According to the article, people generally don't use their real info on this site, but the site is making dubious inferences that allow them to pull the info from other sources to auto-populate the 'real' fields in their site.
Remember when YouTube had a use full real name policy? Arguing it would improve comment quality and would stop harassment etc. Yeah, didn't quite work out at all and thankfully they let the policy fizzle.
Account deleted. I'd love to see the exodus data trends from this decision.
I give it a full 4 days before an opensource alternative is announced
This is the best summary I could come up with:
(Ars will only refer to Monica by her first name so that she can speak freely about her experience using Glassdoor to review employers.)
Although it's common for many online users to link services at sign-up to Facebook or Gmail accounts to verify identity and streamline logins, for years, Glassdoor has notably allowed users to sign up for its service anonymously.
The EFF regularly defends Glassdoor users from being unmasked by retaliating employers.

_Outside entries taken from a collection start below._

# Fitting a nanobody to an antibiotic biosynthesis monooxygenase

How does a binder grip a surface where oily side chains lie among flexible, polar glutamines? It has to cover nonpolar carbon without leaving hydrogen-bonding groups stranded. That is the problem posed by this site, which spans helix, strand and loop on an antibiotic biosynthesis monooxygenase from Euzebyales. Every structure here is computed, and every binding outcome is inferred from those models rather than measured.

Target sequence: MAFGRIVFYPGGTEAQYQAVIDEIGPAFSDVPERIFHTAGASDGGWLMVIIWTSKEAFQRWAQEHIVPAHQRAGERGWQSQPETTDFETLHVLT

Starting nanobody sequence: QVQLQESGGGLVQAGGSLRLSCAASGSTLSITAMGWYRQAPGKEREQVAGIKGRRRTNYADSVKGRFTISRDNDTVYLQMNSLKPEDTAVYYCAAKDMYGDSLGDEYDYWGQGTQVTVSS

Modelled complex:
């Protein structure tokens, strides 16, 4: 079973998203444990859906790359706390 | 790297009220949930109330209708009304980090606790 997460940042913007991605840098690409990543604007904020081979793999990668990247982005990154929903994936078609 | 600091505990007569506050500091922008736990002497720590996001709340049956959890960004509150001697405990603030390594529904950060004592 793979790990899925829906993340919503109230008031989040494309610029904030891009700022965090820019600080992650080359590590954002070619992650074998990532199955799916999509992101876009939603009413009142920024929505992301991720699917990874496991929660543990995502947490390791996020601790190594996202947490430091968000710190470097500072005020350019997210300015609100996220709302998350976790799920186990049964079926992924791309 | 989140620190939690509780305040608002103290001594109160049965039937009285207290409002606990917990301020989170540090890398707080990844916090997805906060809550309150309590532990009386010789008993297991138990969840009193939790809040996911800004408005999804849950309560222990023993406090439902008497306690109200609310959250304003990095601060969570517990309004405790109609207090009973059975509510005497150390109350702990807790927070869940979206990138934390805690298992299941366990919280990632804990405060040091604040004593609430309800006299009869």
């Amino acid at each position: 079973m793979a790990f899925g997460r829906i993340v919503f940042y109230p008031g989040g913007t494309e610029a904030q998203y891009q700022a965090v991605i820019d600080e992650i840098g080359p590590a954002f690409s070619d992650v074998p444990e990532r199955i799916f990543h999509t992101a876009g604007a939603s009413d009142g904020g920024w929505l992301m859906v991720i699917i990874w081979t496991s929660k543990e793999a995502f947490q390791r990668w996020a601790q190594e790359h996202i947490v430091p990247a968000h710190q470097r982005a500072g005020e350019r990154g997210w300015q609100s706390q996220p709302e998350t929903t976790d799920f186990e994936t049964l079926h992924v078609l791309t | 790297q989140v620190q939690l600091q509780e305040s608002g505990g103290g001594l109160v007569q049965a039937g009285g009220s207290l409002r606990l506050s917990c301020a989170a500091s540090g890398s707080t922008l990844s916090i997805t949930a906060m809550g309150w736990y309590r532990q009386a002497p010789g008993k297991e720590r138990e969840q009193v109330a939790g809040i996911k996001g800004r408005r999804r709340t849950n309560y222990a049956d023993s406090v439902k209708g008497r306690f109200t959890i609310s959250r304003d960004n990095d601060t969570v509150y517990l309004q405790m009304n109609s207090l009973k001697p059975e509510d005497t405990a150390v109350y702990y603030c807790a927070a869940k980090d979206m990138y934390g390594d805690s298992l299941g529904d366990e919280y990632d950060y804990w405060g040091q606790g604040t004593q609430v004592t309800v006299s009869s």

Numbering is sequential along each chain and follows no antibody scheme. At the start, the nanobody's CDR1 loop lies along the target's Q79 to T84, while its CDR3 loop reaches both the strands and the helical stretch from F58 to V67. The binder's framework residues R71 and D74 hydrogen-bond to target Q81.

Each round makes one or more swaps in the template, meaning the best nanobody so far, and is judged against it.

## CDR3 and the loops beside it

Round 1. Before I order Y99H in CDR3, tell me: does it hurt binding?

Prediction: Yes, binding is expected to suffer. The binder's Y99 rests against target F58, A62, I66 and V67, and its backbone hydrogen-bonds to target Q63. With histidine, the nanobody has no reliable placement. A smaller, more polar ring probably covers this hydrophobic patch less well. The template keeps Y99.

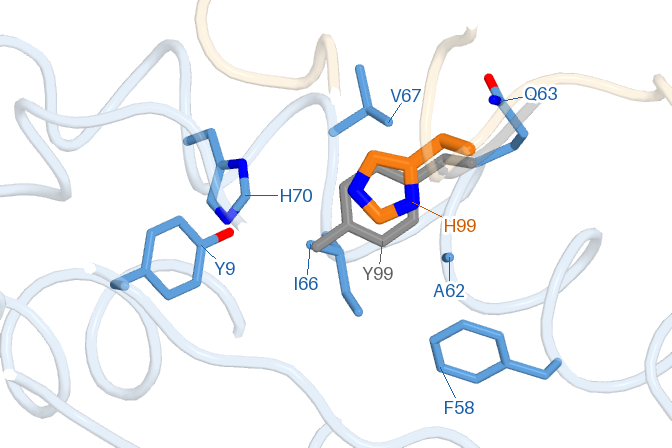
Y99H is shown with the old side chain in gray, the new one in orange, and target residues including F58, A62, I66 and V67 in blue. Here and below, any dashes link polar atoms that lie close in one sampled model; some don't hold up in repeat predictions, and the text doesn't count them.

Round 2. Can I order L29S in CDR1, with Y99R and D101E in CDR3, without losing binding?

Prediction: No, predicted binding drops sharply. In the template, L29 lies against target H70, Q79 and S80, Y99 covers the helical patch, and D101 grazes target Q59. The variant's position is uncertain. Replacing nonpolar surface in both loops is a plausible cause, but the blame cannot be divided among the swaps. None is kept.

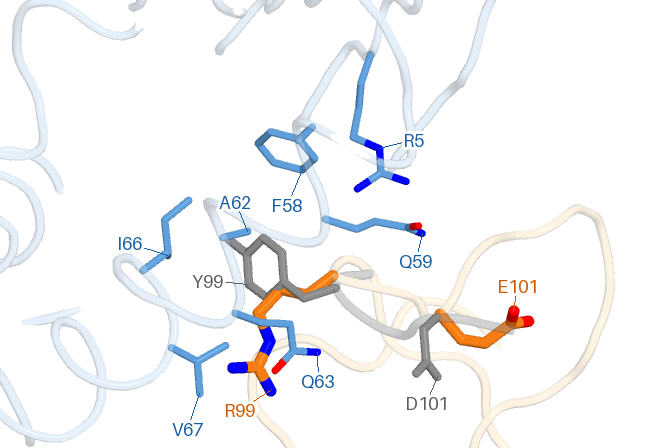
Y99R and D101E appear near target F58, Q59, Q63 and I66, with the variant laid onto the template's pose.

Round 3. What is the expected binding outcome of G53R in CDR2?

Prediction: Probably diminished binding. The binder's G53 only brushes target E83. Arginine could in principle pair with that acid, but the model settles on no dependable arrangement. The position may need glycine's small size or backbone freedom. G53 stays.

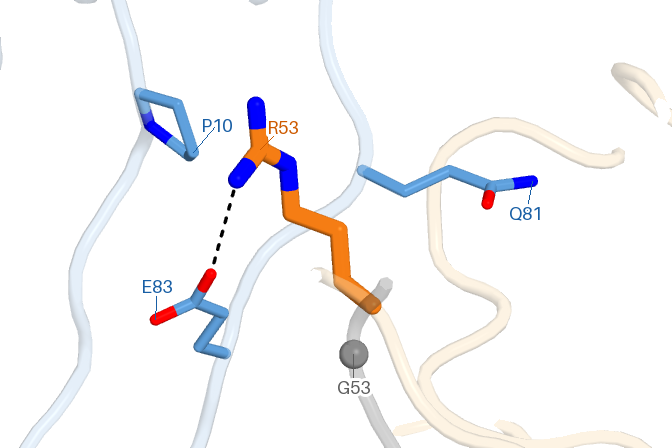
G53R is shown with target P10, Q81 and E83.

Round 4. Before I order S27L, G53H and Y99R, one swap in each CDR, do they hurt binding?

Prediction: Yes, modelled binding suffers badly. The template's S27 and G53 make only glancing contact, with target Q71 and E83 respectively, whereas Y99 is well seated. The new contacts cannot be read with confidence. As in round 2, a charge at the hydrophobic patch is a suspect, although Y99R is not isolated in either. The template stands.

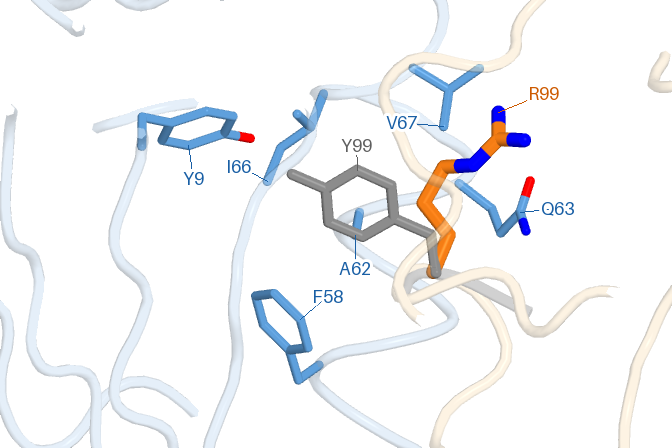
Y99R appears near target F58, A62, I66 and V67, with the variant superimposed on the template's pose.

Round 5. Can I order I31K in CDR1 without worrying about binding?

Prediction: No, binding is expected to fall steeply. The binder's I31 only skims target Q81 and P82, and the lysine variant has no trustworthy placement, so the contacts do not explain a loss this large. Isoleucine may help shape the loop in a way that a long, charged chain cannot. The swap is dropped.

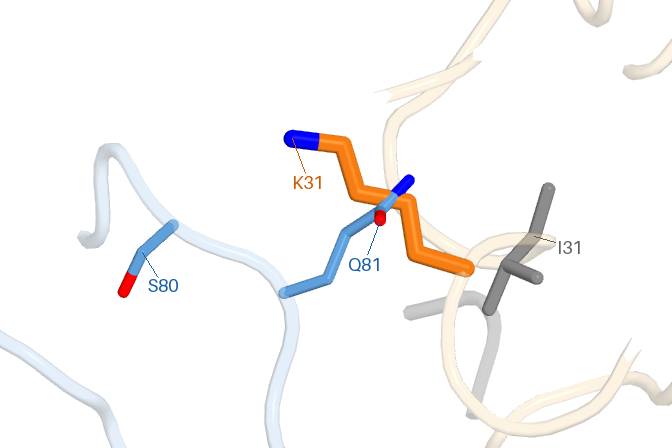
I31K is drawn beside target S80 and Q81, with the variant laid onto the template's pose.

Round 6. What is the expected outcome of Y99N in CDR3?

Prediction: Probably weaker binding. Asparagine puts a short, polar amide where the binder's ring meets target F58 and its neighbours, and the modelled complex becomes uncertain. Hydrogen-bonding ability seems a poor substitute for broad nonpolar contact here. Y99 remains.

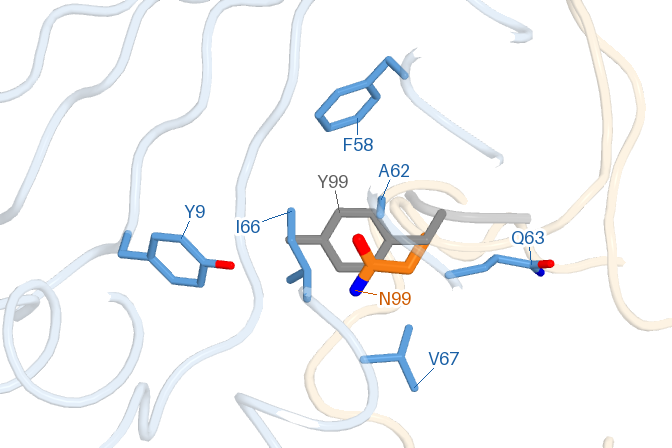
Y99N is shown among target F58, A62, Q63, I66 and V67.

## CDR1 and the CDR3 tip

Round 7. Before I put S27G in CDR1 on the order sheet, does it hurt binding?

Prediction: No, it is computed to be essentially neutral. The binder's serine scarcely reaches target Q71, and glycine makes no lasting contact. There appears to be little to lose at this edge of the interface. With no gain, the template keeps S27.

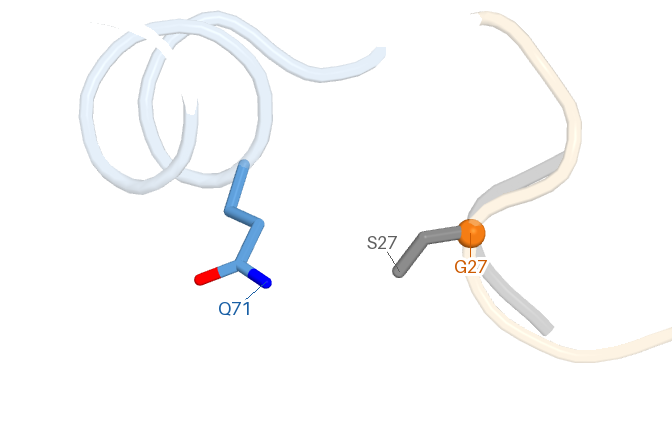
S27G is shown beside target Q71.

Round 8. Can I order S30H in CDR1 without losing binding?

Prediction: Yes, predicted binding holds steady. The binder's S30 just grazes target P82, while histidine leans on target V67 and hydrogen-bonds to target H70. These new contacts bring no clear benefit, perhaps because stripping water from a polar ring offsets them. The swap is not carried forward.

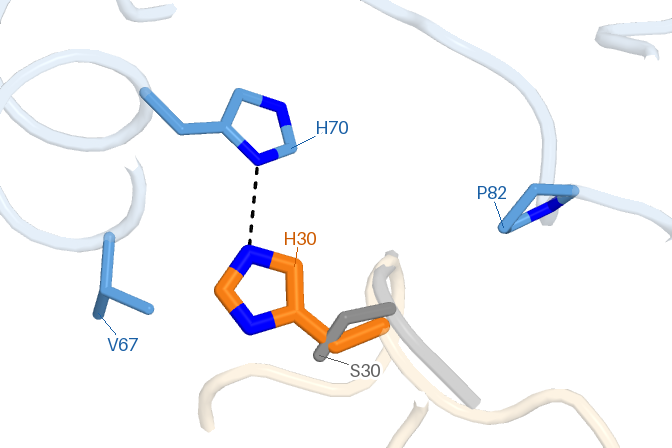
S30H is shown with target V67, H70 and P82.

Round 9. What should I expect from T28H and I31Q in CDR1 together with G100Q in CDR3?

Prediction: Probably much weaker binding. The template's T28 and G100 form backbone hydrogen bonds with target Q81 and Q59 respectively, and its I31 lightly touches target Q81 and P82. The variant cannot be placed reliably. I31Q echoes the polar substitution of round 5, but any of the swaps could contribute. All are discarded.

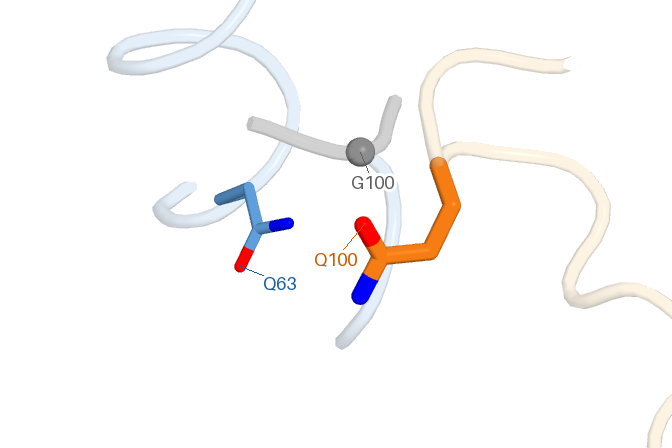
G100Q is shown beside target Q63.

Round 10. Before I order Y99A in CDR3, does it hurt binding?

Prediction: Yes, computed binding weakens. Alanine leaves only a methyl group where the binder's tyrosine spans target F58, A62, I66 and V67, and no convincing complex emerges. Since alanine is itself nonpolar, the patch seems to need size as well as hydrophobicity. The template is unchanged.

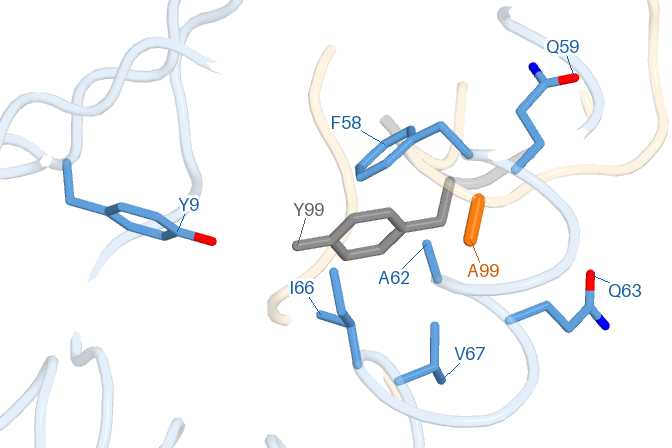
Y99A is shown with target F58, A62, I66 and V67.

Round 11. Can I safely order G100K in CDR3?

She decided to go through with a data erasure request, which Glassdoor estimated could take up to 30 days.
In the meantime, her name remained on her profile, where it wasn't publicly available to employers but it could be used to link her to job reviews if Glassdoor introduced a bug in an update or data was ever breached, she feared.
"No one has the ability to see your user profile and the contents within it, meaning no one, including your employer, will be able to see your details," Glassdoor's employee wrote.
The original article contains 586 words, the summary contains 165 words. Saved 72%. I'm a bot and I'm open source!
Went to my glass door app to check and the first question was "what is your name? First last?"